A representative for Congressman Jim Jordan, chairman of the House Judiciary Committee’s select subcommittee on the weaponization of the federal government, told the Sun that “as far as the Nord Stream Pipeline” and related attempts to stifle free speech, “it’s definitely something we should look into.”

White House obfuscation over certain matters pertaining to international security may be nothing new, and any American role in tinkering with undersea pipelines overseas could be cast as either cunning or reckless, depending on one’s perspective. 

The episode is important, because while it is easy to forget, the war is being talked about on Capitol Hill but fought in Europe, with all the consequences that implies.

Recent polling in Europe shows that support for Ukraine is dipping, and markedly in Germany and Italy.

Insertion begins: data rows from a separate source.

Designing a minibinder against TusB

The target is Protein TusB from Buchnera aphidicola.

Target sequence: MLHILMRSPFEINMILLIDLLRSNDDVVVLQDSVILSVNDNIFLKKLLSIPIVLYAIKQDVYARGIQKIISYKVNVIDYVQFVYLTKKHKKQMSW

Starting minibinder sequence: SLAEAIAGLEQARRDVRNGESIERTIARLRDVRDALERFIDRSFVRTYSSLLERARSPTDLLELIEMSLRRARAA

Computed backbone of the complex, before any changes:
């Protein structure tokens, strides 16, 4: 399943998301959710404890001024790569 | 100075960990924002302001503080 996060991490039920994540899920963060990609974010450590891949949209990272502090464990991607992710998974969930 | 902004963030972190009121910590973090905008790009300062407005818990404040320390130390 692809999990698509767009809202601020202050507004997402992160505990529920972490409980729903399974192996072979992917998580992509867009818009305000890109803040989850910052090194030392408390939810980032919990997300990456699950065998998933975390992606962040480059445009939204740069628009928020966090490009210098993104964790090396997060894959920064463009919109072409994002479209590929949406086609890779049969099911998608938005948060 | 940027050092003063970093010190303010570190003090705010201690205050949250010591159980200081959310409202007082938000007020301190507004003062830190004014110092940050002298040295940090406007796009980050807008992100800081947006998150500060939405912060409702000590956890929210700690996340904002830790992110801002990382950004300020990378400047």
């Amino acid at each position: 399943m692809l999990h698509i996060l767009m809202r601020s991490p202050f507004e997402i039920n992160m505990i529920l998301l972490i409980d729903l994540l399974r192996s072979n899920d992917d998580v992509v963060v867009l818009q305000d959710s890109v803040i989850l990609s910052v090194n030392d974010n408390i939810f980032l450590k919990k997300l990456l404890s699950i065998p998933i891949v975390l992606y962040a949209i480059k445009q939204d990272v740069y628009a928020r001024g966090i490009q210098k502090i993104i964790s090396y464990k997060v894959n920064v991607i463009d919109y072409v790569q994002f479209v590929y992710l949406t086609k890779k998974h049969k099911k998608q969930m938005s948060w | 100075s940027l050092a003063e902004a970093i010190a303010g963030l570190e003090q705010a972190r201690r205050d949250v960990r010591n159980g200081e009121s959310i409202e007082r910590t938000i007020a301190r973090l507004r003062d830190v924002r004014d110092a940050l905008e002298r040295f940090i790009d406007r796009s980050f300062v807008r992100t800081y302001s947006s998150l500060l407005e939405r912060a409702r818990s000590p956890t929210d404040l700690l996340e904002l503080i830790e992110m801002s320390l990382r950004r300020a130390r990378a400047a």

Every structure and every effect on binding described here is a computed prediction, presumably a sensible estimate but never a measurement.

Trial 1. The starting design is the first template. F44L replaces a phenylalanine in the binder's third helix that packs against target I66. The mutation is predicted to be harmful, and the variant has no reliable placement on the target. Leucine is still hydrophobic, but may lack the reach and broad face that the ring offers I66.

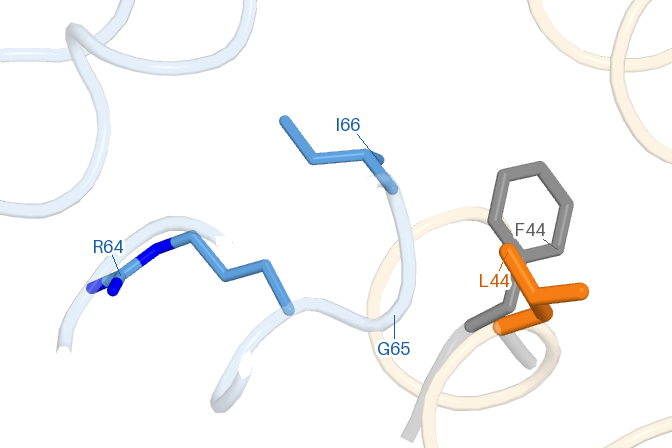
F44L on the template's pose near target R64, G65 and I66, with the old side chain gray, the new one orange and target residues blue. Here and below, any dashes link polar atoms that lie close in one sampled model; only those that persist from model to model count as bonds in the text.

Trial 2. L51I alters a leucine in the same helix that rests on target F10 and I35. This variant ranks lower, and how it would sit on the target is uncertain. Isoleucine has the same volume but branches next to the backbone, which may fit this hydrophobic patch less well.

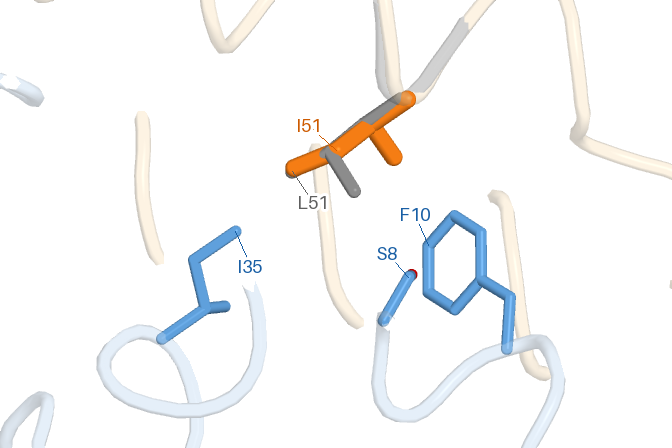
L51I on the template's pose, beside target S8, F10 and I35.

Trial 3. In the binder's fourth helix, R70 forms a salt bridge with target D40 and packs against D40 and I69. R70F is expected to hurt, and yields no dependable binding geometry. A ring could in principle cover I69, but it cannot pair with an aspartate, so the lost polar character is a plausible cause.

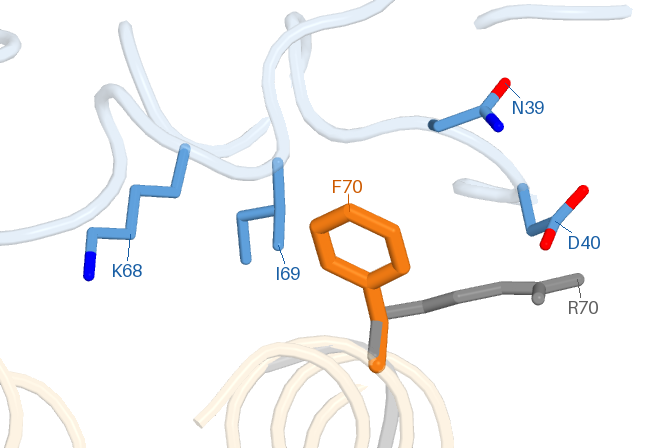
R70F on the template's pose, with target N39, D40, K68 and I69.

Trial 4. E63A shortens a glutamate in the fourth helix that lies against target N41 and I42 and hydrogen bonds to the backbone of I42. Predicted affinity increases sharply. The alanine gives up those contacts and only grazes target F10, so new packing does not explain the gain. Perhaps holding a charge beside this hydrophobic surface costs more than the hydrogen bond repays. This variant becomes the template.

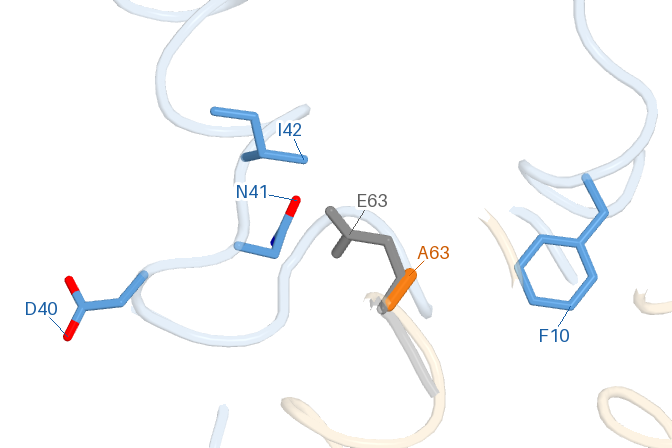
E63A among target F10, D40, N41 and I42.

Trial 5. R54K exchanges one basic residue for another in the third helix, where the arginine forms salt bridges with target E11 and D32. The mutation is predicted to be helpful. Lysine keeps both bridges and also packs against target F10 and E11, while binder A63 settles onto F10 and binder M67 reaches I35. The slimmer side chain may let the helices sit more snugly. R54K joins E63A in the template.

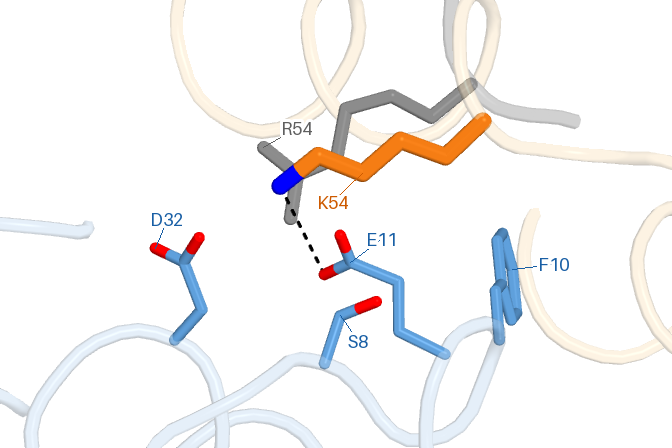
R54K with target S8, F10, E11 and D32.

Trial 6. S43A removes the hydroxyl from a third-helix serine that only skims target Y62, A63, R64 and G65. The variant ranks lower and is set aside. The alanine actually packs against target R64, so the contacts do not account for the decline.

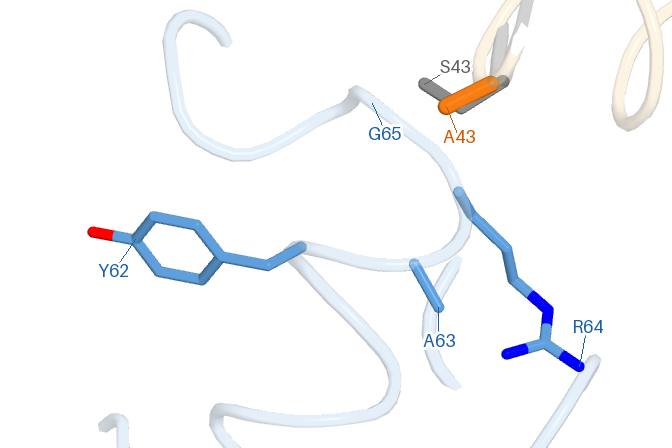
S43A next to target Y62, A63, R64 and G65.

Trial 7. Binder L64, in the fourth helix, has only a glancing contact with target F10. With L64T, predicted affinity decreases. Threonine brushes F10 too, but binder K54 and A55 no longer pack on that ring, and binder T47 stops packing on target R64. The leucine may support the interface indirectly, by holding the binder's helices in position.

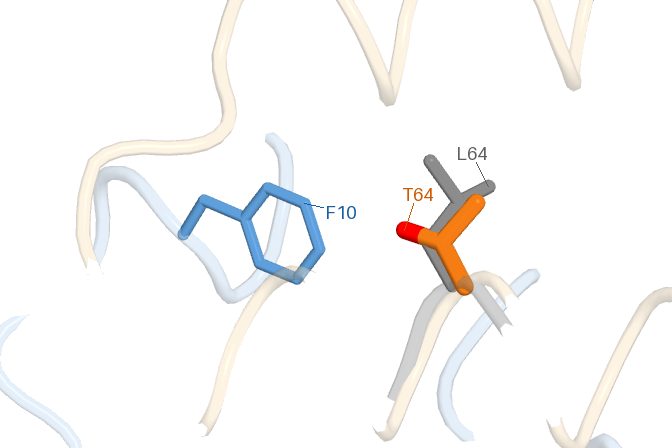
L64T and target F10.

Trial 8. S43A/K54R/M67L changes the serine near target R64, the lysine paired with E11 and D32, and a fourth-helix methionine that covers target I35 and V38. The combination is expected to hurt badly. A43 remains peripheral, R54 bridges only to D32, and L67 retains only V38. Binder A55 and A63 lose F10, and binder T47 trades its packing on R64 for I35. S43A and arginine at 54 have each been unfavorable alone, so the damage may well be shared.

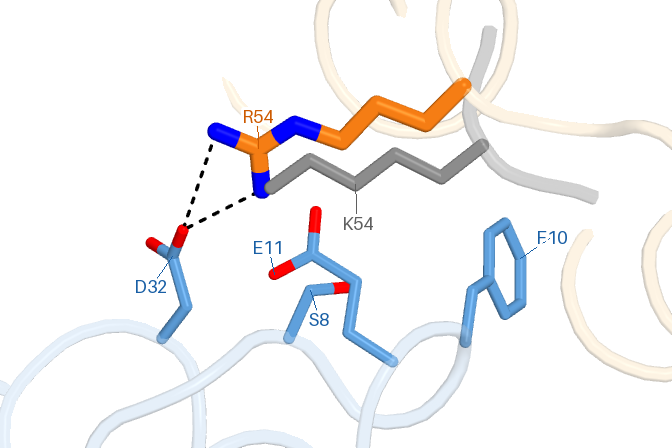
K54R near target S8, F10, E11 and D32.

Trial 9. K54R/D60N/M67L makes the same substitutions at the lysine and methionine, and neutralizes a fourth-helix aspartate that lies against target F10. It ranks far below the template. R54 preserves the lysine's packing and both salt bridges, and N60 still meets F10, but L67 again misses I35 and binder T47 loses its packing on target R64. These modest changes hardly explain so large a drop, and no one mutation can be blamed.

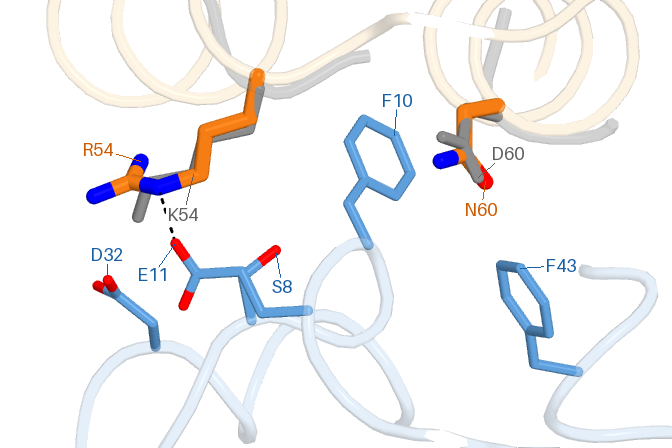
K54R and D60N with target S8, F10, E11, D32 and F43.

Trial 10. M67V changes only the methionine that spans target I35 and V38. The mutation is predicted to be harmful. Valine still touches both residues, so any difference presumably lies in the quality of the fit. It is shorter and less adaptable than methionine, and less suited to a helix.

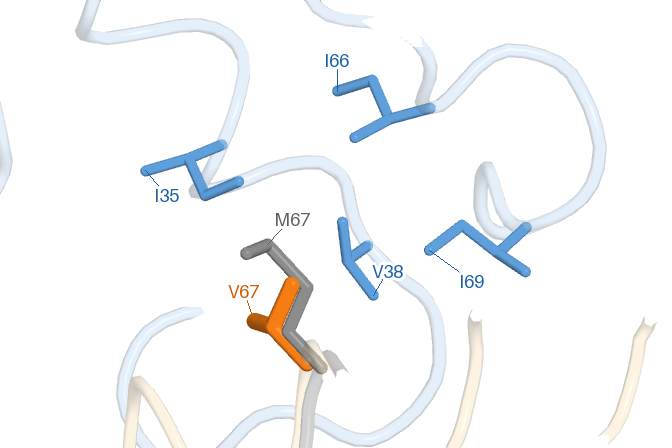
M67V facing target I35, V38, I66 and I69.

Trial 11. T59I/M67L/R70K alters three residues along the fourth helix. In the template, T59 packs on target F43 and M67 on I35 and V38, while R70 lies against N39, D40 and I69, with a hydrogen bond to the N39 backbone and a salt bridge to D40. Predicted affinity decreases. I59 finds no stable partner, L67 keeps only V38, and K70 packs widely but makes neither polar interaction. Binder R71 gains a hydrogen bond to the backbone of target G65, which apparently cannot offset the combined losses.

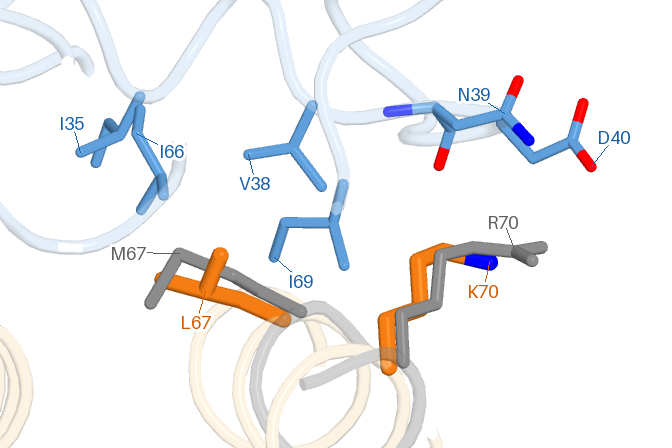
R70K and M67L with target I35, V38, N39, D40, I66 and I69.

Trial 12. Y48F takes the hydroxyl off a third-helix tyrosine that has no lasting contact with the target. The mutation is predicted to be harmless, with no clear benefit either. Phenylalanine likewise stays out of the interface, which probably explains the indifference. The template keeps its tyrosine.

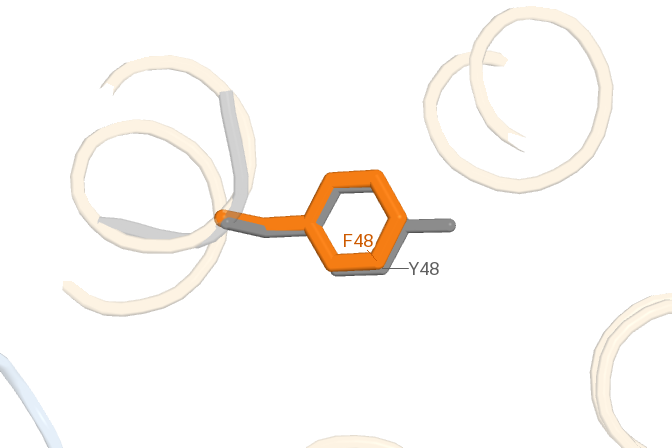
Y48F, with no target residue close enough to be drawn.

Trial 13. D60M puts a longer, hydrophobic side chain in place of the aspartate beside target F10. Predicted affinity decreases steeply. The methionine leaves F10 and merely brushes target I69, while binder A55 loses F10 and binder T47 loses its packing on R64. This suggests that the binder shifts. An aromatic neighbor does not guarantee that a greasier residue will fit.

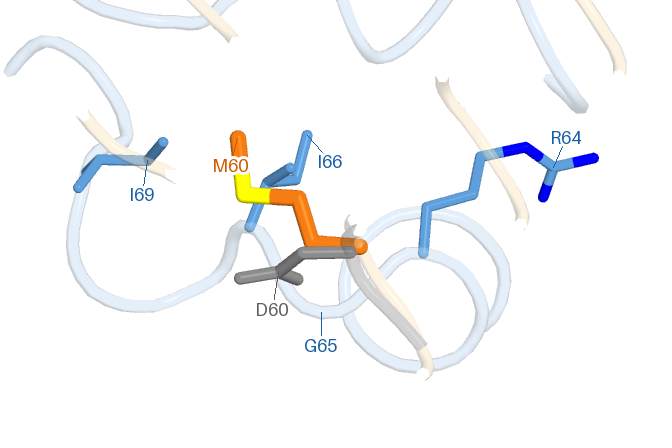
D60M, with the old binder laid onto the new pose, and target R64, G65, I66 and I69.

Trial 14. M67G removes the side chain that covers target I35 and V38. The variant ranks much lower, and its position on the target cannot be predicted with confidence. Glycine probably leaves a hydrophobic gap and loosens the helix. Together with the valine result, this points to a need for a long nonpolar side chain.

That makes Herr von Storch’s remarks all the more relevant. Secretary Blinken just announced a new raft of sanctions targeting Russian mining, technology, and munitions firms as well as commercial banks — part of an ongoing Washington effort to essentially decouple Russia from the global economy. 

Yet political parties like the AfD speak to European discontent with being caught in the middle of an endless, and so far mostly fruitless, slugfest between Washington and Moscow. 

It is Mr. von Storch’s view that “German patriots understand that the conflict in Ukraine only serves the interests of the globalists in Washington, London, and Brussels.”  

The movement of parties like his from the fringes to the mainstream tracks a sense among some on the Continent that in contrast to Mr. Blinken’s “as long as it takes” stance on aid for Ukraine, the time may be approaching to say “enough is enough.”